Apple Inc. (AAPL)’s “stellar operating performance finally has catapulted the company into the No. 1 spot in the Barron’s 500, up from No. 2 in 2012 and No. 4 in 2011,” Jacqueline Doherty writes for Barron’s. “Apple has shown what it takes — terrific sales growth and wisely deployed cash flow — to be a winner in our annual ranking, which seeks to identify businesses that have done the best job of investing for growth.”

“To be sure, investors have grown fearful that Apple’s magic won’t last — so fearful that they knocked the stock down to $450 from $705 last September, erasing $239 billion from the company’s market value,” Doherty writes. “But before pronouncing the creator of iPods, iPhones, and iPads a has-been, or even just an ordinary company, let’s pause to acknowledge its triumph over a tough crowd of competitors in landing at the top of our list.”

MacDailyNews Take: Apple’ stock has risen from a low of 387.97 on Apr 19, 2013 to close at $449.98 on Friday, May 3rd.
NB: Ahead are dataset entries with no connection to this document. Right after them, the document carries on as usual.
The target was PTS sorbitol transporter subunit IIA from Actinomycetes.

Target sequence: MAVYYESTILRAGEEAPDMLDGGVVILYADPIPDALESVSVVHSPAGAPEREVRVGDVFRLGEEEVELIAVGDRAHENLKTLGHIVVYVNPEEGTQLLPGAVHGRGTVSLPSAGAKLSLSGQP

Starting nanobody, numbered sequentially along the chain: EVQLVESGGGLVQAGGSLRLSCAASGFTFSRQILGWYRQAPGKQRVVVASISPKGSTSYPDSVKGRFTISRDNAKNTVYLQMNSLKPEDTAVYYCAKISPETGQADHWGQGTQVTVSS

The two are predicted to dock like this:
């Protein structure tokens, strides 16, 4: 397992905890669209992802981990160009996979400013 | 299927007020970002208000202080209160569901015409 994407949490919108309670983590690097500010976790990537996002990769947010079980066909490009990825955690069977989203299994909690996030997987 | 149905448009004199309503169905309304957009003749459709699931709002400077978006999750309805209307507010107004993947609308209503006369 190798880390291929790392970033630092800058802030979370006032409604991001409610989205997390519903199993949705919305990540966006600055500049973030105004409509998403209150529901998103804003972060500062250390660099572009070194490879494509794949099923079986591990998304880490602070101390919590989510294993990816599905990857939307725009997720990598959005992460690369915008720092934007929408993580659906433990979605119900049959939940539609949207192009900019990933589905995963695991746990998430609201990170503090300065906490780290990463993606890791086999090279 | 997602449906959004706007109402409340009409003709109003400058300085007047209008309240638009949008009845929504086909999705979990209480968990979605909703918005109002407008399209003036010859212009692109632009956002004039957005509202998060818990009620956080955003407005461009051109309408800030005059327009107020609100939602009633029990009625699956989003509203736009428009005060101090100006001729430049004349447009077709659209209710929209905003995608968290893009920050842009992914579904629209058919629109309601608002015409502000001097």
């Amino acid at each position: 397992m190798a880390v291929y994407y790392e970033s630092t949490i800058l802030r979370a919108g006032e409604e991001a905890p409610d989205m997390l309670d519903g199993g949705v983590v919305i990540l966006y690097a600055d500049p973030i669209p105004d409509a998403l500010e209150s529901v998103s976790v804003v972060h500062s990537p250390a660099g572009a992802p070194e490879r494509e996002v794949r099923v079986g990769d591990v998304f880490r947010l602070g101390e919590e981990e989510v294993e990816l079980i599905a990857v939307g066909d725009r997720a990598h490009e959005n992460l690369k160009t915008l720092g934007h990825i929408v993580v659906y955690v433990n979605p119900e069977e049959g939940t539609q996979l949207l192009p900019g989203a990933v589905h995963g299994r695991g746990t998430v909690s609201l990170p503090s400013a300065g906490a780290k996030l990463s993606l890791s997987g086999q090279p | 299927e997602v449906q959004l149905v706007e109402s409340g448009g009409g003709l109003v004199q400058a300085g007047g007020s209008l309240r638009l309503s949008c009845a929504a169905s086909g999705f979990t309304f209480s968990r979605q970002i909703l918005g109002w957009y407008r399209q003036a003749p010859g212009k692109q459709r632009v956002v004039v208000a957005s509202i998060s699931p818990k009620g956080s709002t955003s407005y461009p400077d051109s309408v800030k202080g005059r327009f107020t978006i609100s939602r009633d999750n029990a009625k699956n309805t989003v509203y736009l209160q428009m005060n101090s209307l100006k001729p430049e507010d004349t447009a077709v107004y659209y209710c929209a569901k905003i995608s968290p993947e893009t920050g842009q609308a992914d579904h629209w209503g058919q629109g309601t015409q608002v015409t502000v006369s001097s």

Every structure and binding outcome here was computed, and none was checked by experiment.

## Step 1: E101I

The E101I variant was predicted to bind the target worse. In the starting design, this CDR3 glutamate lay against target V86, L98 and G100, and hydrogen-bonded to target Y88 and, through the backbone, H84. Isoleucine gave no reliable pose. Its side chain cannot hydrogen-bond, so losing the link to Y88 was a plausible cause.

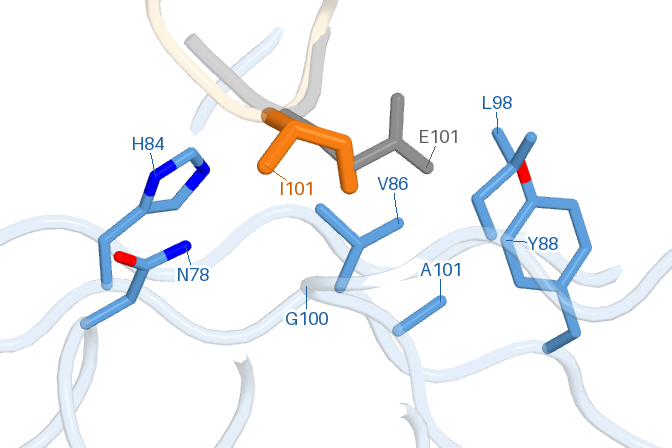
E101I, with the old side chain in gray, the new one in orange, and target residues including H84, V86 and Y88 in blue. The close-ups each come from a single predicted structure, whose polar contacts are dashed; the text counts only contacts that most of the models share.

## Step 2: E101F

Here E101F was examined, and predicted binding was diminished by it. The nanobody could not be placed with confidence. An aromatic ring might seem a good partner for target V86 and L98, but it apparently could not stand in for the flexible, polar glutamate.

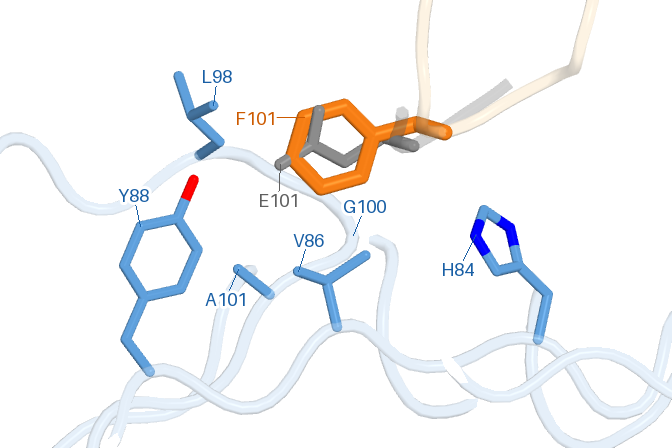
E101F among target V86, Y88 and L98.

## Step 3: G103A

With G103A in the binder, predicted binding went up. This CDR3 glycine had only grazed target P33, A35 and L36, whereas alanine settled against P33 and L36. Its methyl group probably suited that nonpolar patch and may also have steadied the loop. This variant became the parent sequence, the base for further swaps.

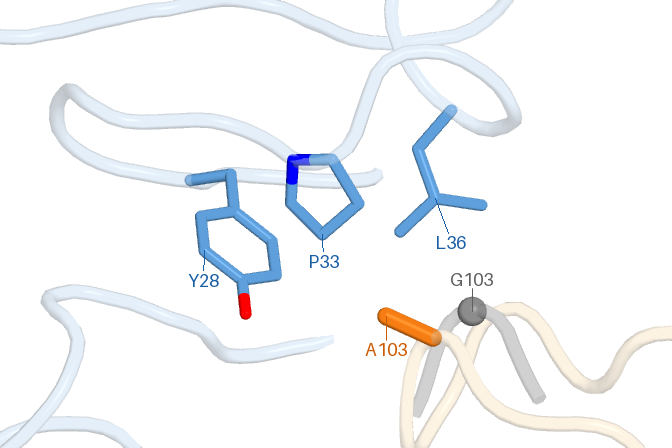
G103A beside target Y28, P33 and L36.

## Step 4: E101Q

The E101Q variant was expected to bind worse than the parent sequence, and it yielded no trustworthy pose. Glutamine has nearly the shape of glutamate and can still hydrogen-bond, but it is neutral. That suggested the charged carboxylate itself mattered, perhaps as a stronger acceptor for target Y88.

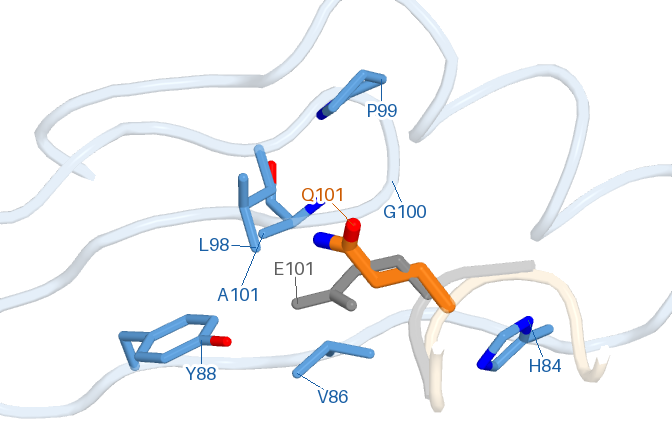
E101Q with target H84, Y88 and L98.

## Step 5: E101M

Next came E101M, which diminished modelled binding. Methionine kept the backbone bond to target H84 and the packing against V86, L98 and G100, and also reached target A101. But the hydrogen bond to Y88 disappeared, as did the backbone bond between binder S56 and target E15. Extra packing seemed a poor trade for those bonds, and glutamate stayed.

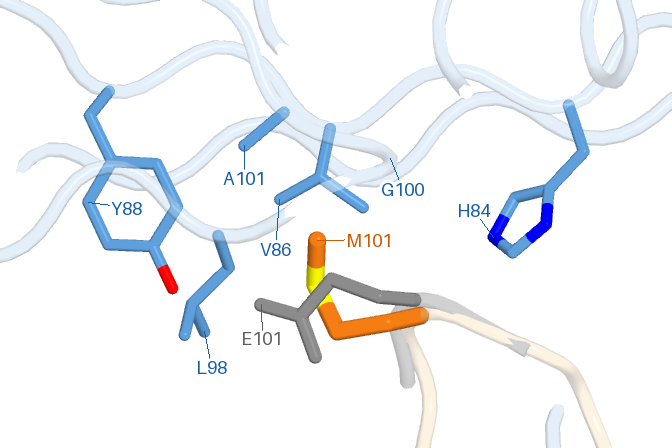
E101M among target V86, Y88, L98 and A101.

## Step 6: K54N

In pre-market trading today, AAPL is currently up another $6.36 to $456.34.

Doherty writes, “The iMaestro delivered a 44.6% bounce in revenue, to $157 billion, in the fiscal year ended in September 2012. Free cash flow totaled $42.7 billion, and the free-cash-flow yield, an impressive 27%. That’s a lotta gadgets. Apple’s outperformance owed to the momentum of its twin product families, with iPhone unit sales rising 73%, to 125 million units, and iPad unit sales up 80%, to 58 million; iPhones accounted for 51% of revenue, and iPads, 20%.”

Read more in the full article here.

[Thanks to MacDailyNews Readers “Fred Mertz” and “Dan K.” for the heads up.]

10 Comments

  1. Thank you for manipulating this stock down until after tax day so we could all load up again. I thought I was going to miss super discount AAPL, bud the FUD was kind to me.
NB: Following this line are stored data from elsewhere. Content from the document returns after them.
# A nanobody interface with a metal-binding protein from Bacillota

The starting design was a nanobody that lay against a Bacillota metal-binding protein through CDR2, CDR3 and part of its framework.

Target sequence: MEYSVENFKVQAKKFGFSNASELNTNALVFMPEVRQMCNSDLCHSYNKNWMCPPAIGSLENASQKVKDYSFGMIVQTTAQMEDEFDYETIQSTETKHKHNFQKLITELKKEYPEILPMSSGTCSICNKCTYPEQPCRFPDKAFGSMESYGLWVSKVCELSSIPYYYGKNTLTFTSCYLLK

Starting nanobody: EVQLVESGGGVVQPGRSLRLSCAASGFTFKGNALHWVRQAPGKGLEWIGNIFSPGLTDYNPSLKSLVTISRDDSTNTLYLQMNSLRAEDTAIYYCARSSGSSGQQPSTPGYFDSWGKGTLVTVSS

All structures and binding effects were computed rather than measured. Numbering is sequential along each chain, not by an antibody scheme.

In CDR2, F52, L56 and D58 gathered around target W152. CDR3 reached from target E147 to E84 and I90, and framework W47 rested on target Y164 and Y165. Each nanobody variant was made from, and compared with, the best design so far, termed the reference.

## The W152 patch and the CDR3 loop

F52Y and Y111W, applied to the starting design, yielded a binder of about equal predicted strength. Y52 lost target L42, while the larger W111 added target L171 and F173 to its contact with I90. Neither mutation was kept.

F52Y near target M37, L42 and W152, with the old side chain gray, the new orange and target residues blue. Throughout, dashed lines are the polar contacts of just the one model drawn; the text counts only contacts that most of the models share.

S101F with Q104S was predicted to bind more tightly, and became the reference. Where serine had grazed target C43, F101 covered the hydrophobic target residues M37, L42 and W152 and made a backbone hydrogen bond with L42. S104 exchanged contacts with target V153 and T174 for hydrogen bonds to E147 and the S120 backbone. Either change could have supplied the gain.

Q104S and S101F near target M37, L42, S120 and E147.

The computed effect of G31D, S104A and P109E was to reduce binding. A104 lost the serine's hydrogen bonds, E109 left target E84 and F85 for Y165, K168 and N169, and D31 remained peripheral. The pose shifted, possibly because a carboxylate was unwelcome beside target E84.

    1. This is a great way to look at it. If you are looking to buy in, opportunity presented itself due to the disconnect between Wall Street nonsense and financial reality, as illustrated by Barron’s.
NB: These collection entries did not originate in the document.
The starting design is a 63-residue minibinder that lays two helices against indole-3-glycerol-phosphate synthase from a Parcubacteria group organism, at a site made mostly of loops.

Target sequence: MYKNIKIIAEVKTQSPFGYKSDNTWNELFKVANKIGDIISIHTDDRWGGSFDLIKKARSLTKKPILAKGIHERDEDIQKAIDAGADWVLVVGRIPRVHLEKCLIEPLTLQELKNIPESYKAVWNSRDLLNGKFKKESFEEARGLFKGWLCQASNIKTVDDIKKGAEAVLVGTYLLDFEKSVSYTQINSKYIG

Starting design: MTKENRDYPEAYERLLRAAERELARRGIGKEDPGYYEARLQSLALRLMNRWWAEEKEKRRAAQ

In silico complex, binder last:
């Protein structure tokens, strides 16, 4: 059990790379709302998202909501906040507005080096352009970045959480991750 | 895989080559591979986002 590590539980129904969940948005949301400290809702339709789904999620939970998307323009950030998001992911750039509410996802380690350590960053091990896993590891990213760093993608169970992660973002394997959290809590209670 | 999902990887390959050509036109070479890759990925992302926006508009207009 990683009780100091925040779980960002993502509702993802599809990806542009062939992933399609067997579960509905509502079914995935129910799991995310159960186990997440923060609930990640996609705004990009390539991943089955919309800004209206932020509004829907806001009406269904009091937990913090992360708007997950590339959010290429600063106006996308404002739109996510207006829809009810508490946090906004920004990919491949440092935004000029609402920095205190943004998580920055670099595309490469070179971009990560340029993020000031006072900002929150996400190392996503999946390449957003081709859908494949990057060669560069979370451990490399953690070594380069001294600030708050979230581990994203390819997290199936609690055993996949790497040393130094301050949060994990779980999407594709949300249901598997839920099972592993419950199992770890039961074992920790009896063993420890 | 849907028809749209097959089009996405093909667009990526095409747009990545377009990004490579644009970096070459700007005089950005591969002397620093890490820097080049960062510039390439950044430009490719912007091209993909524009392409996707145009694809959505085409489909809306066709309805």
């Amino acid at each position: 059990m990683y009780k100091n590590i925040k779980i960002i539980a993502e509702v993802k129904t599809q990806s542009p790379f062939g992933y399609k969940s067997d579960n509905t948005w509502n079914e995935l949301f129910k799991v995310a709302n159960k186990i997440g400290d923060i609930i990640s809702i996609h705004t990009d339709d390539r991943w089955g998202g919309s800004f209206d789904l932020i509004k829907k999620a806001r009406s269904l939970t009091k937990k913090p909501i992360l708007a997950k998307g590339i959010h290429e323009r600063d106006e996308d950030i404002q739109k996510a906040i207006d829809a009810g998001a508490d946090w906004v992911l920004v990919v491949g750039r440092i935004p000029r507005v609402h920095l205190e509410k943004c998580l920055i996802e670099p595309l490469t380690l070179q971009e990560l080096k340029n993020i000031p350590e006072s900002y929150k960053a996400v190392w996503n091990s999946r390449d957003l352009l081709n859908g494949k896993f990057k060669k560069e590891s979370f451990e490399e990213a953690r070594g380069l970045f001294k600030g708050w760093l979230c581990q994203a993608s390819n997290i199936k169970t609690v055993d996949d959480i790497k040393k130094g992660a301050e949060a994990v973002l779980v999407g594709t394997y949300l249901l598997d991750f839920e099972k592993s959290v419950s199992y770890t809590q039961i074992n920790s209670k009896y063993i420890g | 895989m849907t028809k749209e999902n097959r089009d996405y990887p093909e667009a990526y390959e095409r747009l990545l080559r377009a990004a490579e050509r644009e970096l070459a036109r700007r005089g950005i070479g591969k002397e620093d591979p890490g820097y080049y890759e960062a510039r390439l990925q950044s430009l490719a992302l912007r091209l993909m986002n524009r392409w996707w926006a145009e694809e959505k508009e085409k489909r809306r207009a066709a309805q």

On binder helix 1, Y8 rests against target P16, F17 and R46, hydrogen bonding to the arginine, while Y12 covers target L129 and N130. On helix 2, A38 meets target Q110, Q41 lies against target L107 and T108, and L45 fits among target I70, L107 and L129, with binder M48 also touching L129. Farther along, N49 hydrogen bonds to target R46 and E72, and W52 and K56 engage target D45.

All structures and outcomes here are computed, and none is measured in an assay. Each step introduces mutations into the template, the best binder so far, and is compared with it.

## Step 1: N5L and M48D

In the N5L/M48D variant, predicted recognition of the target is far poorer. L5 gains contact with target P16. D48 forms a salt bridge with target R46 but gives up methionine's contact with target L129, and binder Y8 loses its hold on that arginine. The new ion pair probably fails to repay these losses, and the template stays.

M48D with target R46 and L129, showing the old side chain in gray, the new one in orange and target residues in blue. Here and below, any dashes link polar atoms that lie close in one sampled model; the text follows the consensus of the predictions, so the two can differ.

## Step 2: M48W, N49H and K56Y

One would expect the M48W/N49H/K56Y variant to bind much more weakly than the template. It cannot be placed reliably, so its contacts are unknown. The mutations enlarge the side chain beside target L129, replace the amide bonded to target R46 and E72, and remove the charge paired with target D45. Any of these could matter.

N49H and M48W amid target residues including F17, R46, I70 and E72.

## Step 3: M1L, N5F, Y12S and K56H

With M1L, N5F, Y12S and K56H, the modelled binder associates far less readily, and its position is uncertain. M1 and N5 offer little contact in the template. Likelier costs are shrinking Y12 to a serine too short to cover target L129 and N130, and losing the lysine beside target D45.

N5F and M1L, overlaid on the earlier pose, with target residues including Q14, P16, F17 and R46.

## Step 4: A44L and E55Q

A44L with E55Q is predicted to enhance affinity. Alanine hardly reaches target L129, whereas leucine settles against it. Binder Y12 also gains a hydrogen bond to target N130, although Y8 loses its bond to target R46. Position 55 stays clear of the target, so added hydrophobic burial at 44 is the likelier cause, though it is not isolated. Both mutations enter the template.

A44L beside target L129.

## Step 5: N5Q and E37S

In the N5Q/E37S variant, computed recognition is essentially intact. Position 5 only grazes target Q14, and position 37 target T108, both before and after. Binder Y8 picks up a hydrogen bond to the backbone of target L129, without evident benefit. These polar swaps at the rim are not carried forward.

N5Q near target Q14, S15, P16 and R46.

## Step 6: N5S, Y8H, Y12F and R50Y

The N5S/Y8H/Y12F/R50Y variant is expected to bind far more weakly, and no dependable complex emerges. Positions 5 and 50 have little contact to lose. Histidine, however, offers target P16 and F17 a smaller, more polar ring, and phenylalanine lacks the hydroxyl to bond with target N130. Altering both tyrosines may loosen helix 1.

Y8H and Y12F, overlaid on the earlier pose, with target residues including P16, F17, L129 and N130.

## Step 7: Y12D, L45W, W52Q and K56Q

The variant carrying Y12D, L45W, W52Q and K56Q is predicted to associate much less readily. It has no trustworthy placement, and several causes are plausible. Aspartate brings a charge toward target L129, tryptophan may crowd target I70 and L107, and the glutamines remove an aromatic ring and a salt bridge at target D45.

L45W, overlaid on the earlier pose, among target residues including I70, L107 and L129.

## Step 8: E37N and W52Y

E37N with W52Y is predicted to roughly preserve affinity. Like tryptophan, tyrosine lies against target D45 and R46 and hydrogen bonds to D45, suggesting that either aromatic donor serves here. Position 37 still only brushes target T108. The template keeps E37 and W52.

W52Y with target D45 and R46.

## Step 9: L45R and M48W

      If you are a long term holder, as I am, due to belief in what they do, who would possibly care about what was happening in the Spring of 2013? When the stock is 2,000 ten years from now, nobody will remember this nonsense or give a shit if they did remember it.

      1. As a long term holder, you should be used to these total nonsensical pullbacks that happen to AAPL. Just be glad it’s not trading in the boring GOOG channel that doesn’t seem to ever move too much.

  2. Reading this summary brings back to my mind the concept of the stockholder as ENTERTAINMENT CONSUMER. It’s sort of like kids watching cartoons. They start going all manic when the mouse is bashing the cat on the head. Equate that with a stock buying binge. Then the big fat lady who owns the cat comes home and the mayhem comes to a halt. The kids are quiet again, getting kind of bored. Equate that with dumping the stock, waiting for the mayhem to start again.

    IOW: Whapping the AAPL price up and down corresponds to how much Apple the company is providing excitement to the crowd. Apparently, this ‘entertain me’ mandate is part of our 21st Century western culture. Childish. Low attention span. Escapist. Little connection to living IRL. Bizarro.

    So who’s going to write the PhD. dissertation? 😉

  3. In the Fortune 500, which is the more important measurement, Apple has moved from number 17 last year, to number 6 now. I’m more impressed by that. I don’t understand how Barron figures this out, as there are much bigger US based companies than Apple, and Exxon edged Apple out in profits last year as well.